On the south side of the Hawaiian island of Kauai lies Makauwahi, a massive cave and sinkhole where scientists have uncovered evidence of an enormous tsunami that struck Hawaii about 500 years ago.

Triggered by a 9.0-magnitude earthquake off the coast of the Aleutian Islands in Alaska, the tsunami likely brought waves up to 30 feet — enough to devastate Hawaii’s coastal populations, infrastructure and economy today.

A new study says there’s a chance it will happen again within 50 years.

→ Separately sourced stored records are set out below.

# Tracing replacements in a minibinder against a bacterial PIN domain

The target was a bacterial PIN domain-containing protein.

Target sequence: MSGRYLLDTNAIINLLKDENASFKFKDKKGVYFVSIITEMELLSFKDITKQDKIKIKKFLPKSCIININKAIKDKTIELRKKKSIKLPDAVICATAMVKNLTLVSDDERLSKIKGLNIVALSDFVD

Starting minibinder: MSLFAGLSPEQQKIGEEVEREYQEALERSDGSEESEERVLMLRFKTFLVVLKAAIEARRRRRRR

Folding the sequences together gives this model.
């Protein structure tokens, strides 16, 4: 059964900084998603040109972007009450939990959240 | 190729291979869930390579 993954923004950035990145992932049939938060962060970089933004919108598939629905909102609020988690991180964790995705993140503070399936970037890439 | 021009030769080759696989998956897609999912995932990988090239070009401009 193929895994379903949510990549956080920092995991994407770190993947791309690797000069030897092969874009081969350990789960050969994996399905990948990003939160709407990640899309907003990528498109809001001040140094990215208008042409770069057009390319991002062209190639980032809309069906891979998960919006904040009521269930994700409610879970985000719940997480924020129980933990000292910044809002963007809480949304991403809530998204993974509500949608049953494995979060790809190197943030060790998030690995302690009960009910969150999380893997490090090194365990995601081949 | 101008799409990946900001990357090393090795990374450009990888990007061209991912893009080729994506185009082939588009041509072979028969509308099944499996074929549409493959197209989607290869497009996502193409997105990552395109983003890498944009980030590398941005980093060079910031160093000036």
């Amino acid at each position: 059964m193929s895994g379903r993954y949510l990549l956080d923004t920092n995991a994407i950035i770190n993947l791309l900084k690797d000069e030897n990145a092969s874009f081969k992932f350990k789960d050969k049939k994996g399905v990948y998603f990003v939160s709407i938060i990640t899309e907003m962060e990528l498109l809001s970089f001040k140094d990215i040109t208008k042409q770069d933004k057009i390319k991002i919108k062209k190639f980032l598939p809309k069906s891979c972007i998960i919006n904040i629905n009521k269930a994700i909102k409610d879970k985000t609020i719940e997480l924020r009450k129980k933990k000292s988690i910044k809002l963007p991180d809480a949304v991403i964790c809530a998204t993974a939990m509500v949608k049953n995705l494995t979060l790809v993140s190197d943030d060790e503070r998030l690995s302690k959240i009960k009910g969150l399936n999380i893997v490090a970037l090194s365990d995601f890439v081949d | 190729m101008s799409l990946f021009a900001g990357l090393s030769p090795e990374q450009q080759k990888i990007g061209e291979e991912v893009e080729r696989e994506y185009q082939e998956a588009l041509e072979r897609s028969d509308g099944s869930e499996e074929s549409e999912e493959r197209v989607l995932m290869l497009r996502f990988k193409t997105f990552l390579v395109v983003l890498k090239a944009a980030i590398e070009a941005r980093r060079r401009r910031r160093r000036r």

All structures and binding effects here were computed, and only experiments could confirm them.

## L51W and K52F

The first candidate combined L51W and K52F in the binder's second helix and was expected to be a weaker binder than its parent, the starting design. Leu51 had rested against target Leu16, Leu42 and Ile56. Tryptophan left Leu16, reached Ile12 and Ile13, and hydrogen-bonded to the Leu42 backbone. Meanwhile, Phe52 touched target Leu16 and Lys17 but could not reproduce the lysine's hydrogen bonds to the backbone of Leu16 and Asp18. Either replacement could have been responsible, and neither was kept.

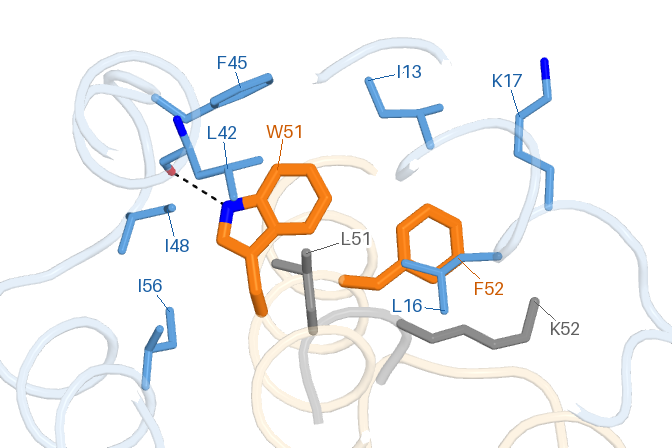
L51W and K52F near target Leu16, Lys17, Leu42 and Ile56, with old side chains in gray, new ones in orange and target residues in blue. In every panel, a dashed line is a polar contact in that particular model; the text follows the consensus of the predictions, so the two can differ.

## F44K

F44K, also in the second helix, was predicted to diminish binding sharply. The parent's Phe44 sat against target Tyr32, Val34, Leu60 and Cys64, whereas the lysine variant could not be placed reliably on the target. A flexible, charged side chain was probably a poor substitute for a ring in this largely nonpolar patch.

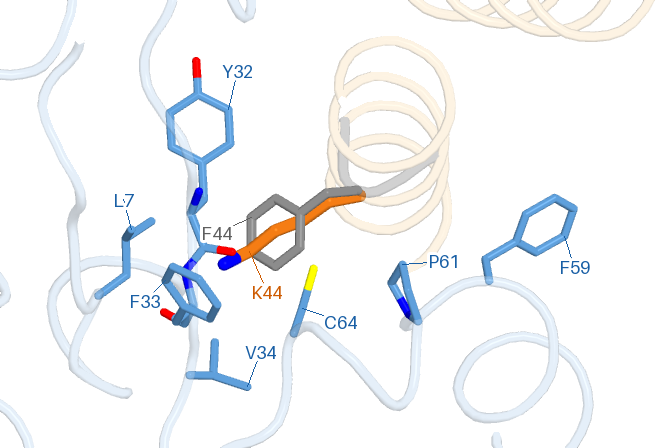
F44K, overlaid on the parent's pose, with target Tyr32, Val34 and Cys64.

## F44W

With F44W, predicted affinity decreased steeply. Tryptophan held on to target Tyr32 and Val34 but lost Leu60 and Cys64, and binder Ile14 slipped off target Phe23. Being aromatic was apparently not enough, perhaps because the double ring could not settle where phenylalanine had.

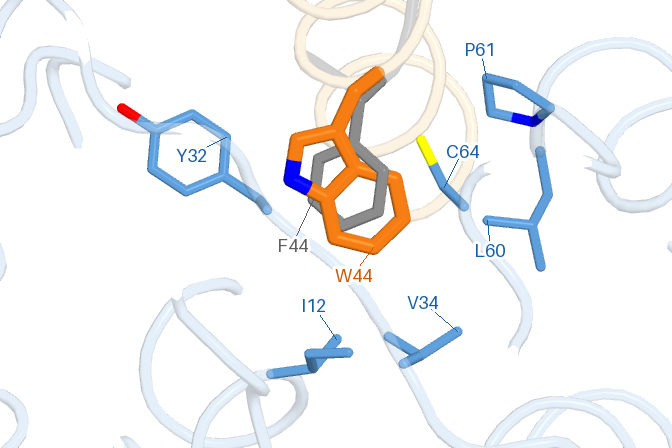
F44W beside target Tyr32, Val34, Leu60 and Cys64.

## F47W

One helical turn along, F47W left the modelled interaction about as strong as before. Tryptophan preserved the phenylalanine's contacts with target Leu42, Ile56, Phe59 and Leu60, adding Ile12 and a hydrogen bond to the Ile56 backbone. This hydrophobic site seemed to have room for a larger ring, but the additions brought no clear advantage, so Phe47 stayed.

A tsunami warning sign in Kona.
A tsunami warning sign in Kona. Chad Blair/Civil Beat

The study, published in the Journal of Geophysical Research, involved a team of researchers at The University of Hawaii at Manoa who analyzed fault length and plate-convergence rates to estimate the likelihood of a mega-earthquake (magnitude 9 or greater) in the Aleutian Islands.

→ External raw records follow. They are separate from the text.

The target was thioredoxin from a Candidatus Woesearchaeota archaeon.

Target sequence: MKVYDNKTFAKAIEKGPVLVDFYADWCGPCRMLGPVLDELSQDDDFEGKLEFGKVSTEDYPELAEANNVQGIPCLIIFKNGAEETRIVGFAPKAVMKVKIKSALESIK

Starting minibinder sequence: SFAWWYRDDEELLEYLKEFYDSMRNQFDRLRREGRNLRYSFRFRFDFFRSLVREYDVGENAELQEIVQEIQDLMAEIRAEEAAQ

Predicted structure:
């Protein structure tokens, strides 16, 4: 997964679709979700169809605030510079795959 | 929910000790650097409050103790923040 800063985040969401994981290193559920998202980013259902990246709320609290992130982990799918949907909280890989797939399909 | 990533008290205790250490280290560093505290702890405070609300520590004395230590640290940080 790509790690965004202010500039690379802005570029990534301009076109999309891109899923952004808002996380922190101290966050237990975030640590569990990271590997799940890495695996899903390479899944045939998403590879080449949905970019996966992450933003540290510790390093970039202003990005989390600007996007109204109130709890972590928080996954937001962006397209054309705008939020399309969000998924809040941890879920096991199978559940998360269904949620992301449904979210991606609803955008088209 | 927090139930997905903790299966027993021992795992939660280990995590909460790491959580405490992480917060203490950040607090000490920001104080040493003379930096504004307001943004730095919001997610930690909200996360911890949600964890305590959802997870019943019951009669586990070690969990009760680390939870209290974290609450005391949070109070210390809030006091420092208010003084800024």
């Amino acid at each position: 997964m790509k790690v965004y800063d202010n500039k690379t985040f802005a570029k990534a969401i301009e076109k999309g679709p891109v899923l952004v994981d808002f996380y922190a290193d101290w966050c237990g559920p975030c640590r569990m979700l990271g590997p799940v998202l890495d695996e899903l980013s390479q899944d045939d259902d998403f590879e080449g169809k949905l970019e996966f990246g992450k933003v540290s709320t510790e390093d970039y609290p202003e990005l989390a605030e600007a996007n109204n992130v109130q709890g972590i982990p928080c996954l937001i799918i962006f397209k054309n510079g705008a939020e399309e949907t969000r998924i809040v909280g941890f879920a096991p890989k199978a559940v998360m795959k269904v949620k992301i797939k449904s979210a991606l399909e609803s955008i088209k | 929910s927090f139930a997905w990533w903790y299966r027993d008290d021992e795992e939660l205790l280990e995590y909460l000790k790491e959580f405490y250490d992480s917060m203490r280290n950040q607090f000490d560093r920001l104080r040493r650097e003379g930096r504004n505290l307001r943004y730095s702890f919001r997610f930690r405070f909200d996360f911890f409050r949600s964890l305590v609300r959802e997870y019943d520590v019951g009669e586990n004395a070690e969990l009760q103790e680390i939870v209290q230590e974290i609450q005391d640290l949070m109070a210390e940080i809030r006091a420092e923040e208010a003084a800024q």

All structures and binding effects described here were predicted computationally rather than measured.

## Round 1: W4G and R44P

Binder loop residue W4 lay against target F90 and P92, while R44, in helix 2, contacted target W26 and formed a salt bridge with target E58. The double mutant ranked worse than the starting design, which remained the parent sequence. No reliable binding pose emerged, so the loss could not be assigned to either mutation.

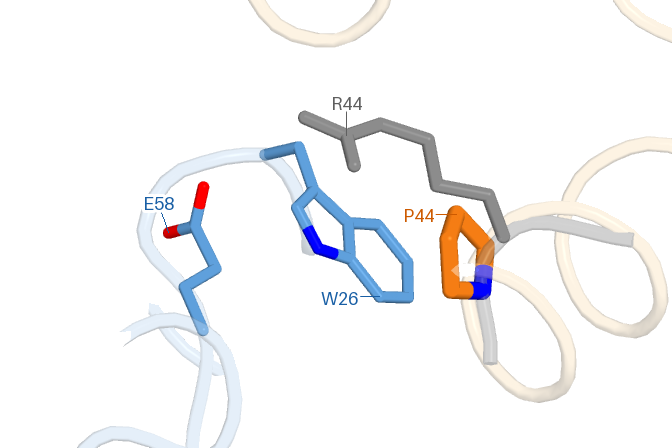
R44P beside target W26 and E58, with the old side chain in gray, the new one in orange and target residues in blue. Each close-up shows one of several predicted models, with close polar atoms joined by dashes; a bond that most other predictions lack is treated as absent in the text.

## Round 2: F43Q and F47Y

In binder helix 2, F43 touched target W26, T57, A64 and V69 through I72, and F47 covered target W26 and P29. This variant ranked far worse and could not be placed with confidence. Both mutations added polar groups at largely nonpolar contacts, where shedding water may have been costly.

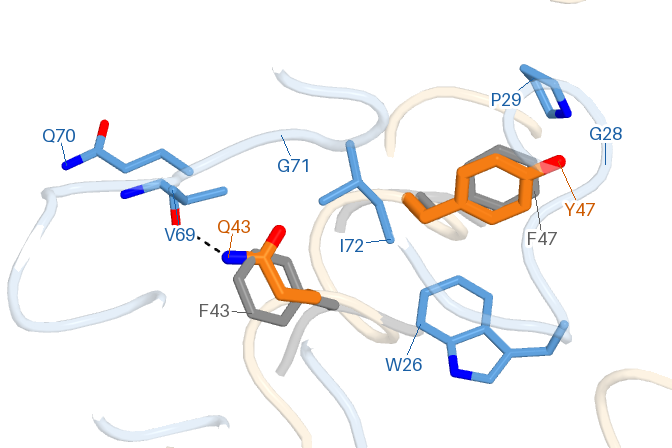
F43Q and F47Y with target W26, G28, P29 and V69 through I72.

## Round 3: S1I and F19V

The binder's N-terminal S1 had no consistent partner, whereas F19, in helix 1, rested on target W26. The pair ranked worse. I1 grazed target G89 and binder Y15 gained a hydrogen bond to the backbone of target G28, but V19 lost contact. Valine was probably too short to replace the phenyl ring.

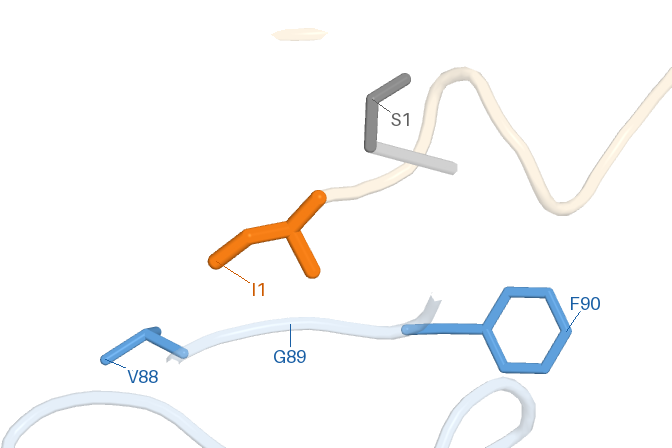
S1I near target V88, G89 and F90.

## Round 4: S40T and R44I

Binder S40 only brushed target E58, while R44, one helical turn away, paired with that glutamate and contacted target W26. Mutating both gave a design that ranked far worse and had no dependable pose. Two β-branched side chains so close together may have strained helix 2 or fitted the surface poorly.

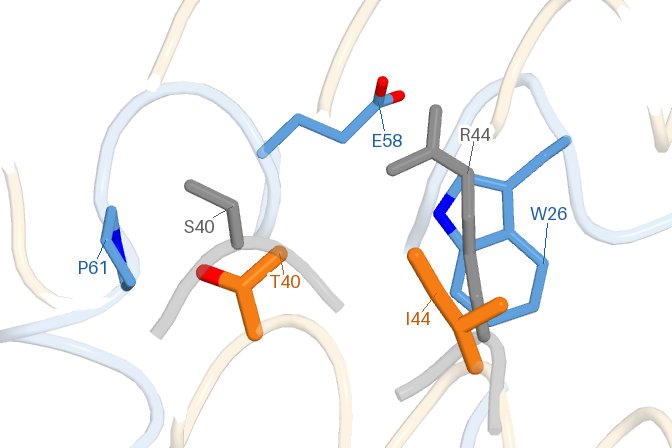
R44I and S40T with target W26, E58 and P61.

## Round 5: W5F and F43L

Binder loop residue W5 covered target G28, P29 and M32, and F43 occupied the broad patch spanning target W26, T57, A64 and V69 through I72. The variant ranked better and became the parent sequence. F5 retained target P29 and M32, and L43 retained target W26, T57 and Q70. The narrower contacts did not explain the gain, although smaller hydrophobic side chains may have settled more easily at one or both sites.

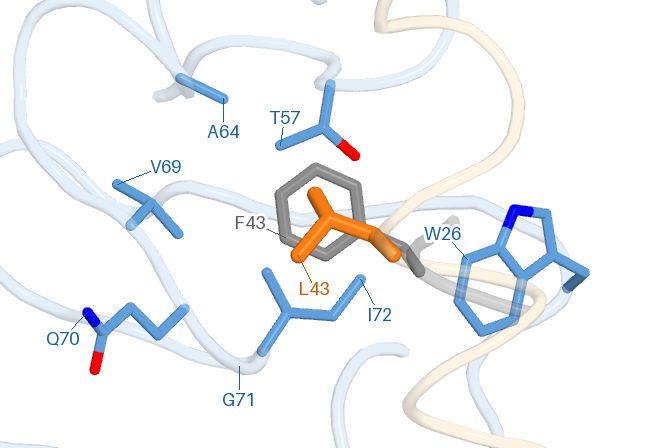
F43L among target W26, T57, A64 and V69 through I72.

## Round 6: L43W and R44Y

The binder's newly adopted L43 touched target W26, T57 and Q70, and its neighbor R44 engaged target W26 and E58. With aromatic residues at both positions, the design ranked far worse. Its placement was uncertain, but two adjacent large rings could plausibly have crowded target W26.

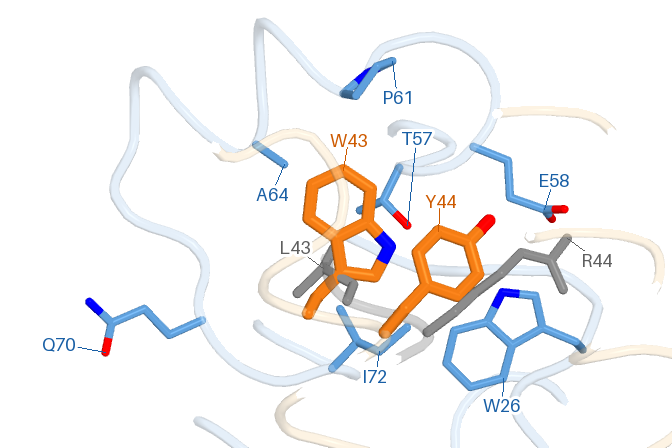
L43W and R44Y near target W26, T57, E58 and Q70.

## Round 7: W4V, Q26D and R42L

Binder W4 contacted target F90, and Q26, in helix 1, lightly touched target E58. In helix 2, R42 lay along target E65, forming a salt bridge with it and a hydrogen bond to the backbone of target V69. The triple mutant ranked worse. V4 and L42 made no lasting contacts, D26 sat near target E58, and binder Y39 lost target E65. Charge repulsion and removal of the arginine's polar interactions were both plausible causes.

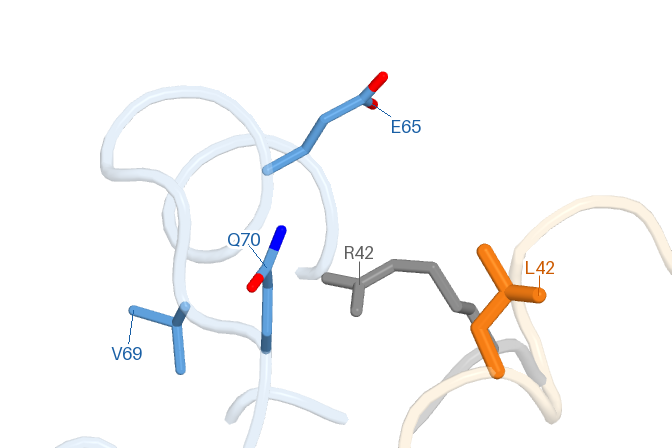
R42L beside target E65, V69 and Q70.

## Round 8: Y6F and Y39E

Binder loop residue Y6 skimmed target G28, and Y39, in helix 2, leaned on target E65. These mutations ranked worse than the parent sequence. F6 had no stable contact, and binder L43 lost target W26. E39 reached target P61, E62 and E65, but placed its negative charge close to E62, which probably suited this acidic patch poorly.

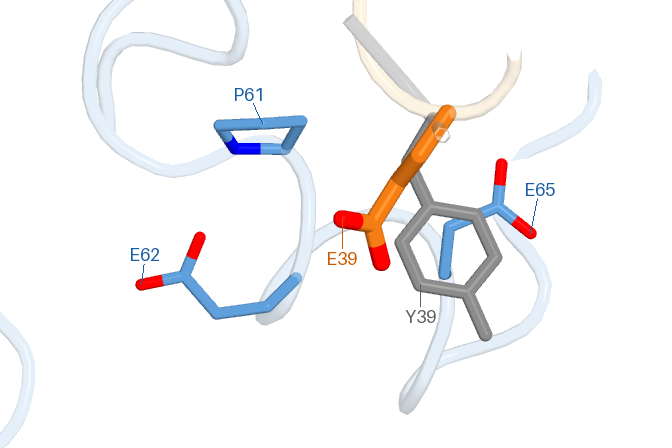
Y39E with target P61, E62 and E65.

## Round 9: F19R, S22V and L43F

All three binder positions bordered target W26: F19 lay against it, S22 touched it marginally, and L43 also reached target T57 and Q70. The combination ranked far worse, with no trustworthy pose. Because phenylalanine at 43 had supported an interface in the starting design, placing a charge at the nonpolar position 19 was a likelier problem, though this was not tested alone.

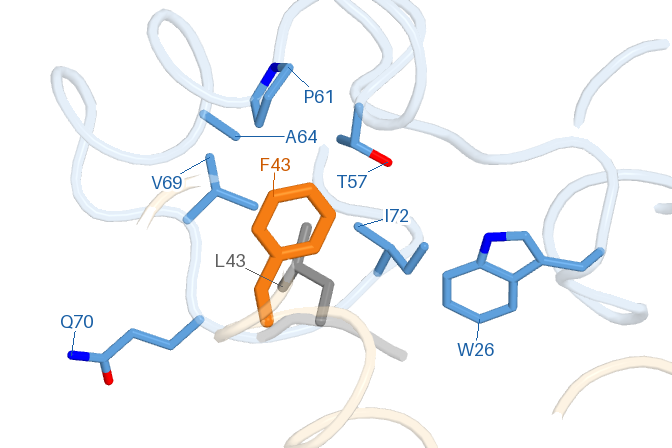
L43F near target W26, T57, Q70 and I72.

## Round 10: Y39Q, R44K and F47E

The findings suggest there is a 6 to 12 percent chance of a mega-earthquake striking the Aleutians and causing a tsunami in Hawaii in the next 50 years. If and when it happens, it could cause some $40 billion in damage and affect 400,000 residents and tourists.

Lead author Rhett Butler, a geophysicist at the UH School of Ocean and Earth Science and Technology, said in a statement that he and his team devised their model precisely because Hawaii has no recorded history of mega-tsunamis.

“Necessity is the mother of invention,” Butler said.

The researchers validated their model by using data from the five largest tsunamis since 1900 — Kamchatka, 1952; Chile, 1960; Alaska, 1964; Sumatra-Andaman, 2004; and Tohoku, 2011— as well as evidence found in geological samples, including some from the Makauwahi sinkhole.

The team said it hopes the findings will help Hawaii officials prioritize the potential of a tsunami threat with other risks. It is also considering ways to estimate the threat of smaller-magnitude earthquakes in the Pacific.